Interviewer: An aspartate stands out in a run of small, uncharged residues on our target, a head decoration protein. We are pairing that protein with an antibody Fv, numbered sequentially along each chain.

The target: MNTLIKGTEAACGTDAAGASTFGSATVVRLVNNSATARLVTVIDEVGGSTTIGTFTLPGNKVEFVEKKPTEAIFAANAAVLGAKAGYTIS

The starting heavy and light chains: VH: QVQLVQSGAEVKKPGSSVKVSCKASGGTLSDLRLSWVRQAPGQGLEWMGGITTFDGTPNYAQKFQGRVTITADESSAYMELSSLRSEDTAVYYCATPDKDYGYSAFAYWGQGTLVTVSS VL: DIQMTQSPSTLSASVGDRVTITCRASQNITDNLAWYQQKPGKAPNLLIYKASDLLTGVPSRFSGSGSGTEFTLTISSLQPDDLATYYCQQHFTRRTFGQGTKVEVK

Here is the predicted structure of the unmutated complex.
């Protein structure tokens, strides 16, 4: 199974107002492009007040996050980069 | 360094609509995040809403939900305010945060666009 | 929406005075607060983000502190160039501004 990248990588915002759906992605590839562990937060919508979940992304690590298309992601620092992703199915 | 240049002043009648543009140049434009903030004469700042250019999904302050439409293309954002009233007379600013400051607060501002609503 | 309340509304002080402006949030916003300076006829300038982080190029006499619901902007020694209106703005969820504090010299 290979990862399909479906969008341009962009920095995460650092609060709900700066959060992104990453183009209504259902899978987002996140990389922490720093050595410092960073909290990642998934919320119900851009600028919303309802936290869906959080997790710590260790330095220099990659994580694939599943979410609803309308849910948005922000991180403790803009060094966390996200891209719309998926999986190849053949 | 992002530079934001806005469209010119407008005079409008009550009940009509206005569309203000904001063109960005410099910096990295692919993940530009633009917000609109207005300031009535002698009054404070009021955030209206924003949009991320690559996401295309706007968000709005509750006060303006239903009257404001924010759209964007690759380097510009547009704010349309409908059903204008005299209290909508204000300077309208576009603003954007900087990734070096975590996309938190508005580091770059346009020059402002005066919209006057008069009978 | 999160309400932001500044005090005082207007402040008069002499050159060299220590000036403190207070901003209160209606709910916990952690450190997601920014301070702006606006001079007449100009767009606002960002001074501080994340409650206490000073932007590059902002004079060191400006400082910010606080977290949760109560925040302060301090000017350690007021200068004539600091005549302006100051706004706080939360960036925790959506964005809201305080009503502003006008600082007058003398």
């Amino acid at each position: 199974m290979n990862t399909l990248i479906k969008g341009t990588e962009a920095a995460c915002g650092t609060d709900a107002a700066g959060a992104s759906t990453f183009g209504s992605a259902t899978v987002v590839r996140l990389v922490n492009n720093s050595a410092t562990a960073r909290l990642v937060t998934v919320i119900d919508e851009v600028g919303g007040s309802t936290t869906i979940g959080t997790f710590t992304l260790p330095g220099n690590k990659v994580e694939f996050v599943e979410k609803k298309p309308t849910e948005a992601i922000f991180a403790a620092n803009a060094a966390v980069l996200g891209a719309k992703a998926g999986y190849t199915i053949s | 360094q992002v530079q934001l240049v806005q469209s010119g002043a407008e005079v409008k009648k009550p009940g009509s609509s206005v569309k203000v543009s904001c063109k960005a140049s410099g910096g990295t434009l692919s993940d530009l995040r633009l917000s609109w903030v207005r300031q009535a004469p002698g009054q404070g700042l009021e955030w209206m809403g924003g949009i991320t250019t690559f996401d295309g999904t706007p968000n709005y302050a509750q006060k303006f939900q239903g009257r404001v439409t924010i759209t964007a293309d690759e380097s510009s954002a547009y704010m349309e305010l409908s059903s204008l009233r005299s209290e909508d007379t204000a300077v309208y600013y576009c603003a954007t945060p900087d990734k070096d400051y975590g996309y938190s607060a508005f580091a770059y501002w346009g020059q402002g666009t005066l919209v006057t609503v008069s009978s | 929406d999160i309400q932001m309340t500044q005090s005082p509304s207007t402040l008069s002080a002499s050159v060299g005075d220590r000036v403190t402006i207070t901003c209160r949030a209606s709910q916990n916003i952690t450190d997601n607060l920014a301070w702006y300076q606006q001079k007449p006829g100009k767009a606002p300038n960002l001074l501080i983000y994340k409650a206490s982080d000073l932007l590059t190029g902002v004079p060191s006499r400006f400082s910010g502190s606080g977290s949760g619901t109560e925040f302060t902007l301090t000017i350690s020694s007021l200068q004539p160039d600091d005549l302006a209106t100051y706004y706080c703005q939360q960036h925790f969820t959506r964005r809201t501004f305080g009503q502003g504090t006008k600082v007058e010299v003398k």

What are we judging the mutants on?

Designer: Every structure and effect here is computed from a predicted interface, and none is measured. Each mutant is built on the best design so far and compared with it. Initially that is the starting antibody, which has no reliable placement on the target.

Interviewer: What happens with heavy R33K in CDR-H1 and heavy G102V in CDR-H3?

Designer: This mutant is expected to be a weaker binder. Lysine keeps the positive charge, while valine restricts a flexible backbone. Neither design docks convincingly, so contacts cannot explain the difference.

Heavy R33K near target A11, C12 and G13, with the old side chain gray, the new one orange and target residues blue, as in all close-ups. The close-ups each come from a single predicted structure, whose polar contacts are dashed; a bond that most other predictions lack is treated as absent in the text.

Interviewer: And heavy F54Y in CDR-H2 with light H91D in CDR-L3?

# AIM OF THE TASK
All lines from the one with "Designer: This mutant" onward to the end of the records above should be repeated exactly, and only those lines.

# OUTPUT FOR THIS EXERCISE
Designer: This mutant is expected to be a weaker binder. Lysine keeps the positive charge, while valine restricts a flexible backbone. Neither design docks convincingly, so contacts cannot explain the difference.

Heavy R33K near target A11, C12 and G13, with the old side chain gray, the new one orange and target residues blue, as in all close-ups. The close-ups each come from a single predicted structure, whose polar contacts are dashed; a bond that most other predictions lack is treated as absent in the text.

Interviewer: And heavy F54Y in CDR-H2 with light H91D in CDR-L3?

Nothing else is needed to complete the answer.